Records contained in a dataset -

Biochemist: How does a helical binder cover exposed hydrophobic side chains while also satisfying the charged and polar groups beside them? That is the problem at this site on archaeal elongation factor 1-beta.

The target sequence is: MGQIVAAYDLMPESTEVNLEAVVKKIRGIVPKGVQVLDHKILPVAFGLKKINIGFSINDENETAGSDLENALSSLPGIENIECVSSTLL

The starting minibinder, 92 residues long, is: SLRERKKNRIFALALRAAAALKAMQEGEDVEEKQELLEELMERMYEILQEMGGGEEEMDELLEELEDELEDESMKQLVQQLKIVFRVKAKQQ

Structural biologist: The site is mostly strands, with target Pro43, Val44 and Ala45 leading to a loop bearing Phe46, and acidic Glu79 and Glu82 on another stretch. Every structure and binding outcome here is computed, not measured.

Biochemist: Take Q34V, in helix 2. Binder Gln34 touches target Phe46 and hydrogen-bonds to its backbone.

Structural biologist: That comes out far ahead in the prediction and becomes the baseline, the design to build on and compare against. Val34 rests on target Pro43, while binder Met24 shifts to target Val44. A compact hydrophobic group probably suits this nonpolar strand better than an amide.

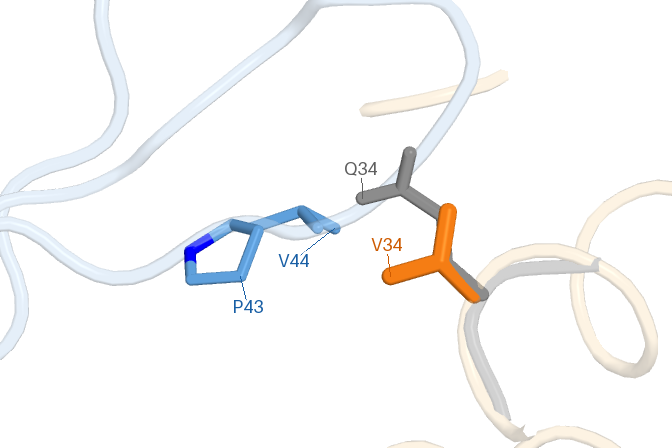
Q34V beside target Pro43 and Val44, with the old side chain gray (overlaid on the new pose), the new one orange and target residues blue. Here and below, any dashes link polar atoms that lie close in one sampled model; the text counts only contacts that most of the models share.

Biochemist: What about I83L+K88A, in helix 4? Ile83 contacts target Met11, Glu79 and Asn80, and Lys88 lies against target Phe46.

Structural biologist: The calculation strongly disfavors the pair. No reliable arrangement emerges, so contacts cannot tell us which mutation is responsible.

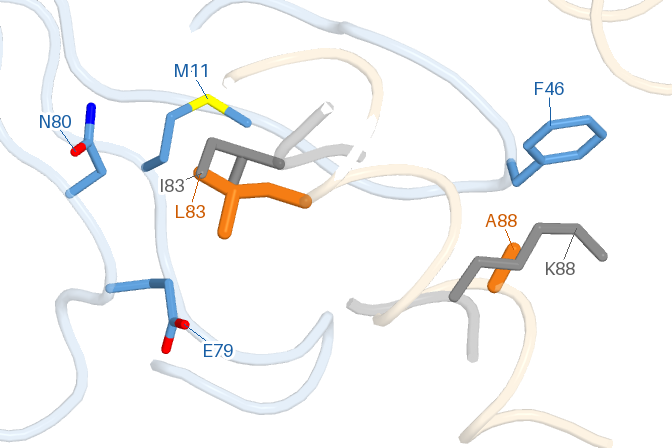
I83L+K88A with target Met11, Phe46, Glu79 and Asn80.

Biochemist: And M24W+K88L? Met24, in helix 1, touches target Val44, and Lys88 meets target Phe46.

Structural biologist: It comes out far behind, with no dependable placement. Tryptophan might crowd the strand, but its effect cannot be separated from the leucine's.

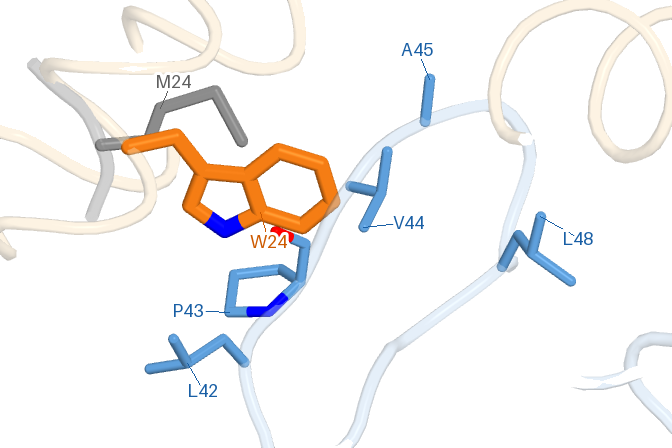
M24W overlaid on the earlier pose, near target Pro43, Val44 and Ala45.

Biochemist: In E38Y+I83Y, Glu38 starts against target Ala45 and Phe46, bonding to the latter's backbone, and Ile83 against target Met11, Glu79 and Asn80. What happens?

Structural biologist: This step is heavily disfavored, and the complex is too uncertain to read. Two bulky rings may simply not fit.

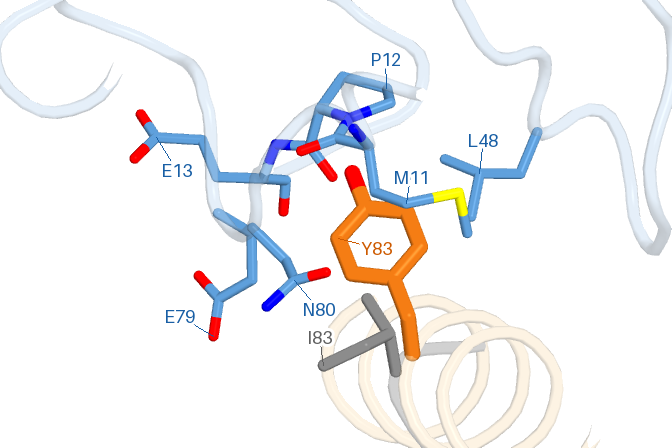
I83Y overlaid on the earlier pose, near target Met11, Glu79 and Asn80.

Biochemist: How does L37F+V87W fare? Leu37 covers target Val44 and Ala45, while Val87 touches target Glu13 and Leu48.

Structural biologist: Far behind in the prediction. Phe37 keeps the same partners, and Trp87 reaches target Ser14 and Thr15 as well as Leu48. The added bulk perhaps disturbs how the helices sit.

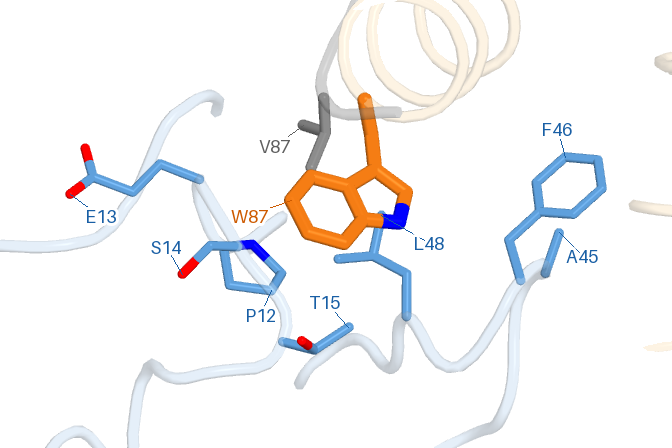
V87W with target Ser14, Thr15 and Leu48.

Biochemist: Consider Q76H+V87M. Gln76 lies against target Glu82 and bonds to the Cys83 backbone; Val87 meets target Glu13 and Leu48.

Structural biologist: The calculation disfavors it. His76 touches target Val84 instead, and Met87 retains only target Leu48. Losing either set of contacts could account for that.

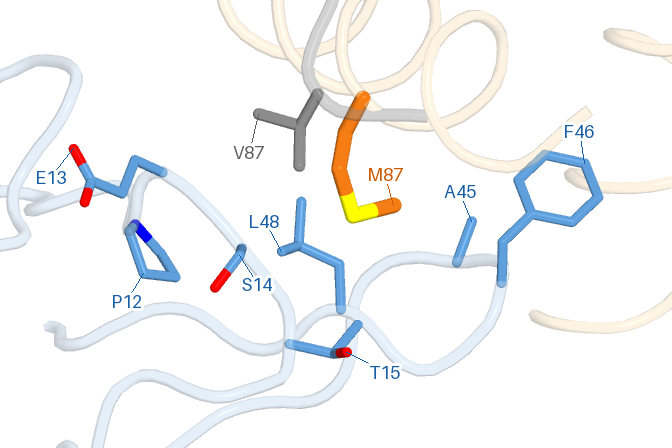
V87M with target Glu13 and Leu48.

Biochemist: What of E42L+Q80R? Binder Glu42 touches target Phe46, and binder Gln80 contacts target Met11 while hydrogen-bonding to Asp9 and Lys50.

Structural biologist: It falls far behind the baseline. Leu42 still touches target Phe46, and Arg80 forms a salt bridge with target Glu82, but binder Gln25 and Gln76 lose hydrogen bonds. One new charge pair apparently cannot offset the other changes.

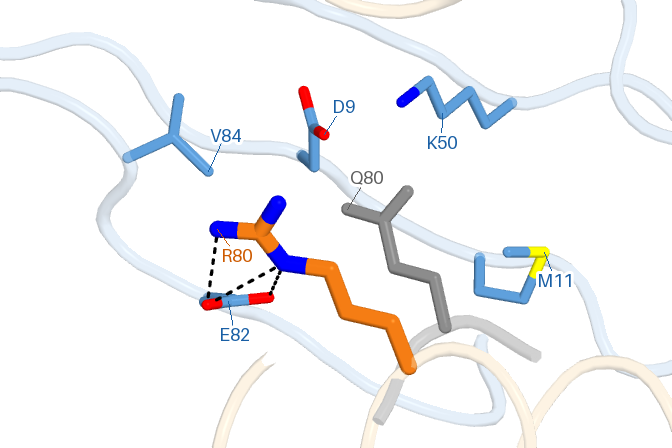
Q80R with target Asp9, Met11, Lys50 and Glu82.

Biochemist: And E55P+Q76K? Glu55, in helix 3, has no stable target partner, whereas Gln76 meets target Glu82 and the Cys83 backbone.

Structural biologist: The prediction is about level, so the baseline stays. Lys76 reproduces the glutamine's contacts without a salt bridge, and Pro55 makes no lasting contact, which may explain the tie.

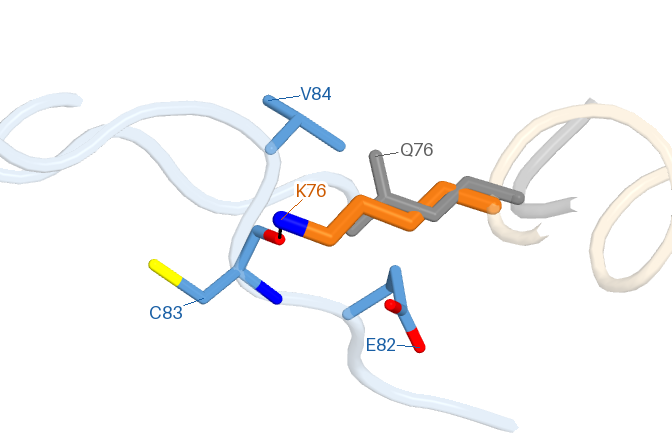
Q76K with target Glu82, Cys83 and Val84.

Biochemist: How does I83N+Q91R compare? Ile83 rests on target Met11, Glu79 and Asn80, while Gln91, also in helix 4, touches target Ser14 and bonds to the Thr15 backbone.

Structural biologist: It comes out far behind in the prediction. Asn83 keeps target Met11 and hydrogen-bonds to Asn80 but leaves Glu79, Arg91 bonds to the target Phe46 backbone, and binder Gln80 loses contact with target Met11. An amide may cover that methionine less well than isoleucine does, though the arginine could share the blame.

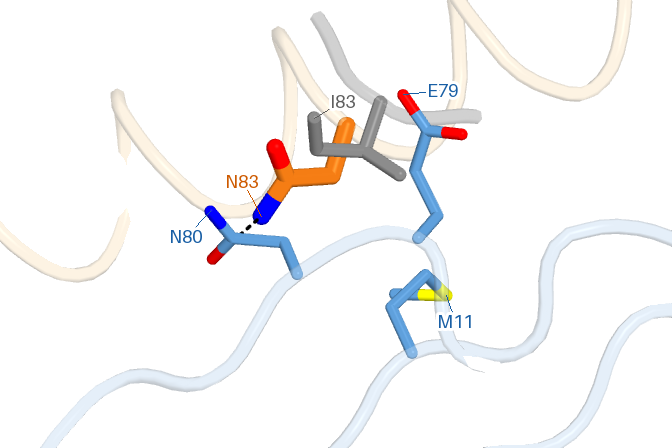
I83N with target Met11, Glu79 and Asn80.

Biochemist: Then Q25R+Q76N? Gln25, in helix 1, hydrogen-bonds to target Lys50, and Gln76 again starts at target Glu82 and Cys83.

Task -
Pick out the lines above that hold the string "near" and show them.

Written response -
M24W overlaid on the earlier pose, near target Pro43, Val44 and Ala45.
I83Y overlaid on the earlier pose, near target Met11, Glu79 and Asn80.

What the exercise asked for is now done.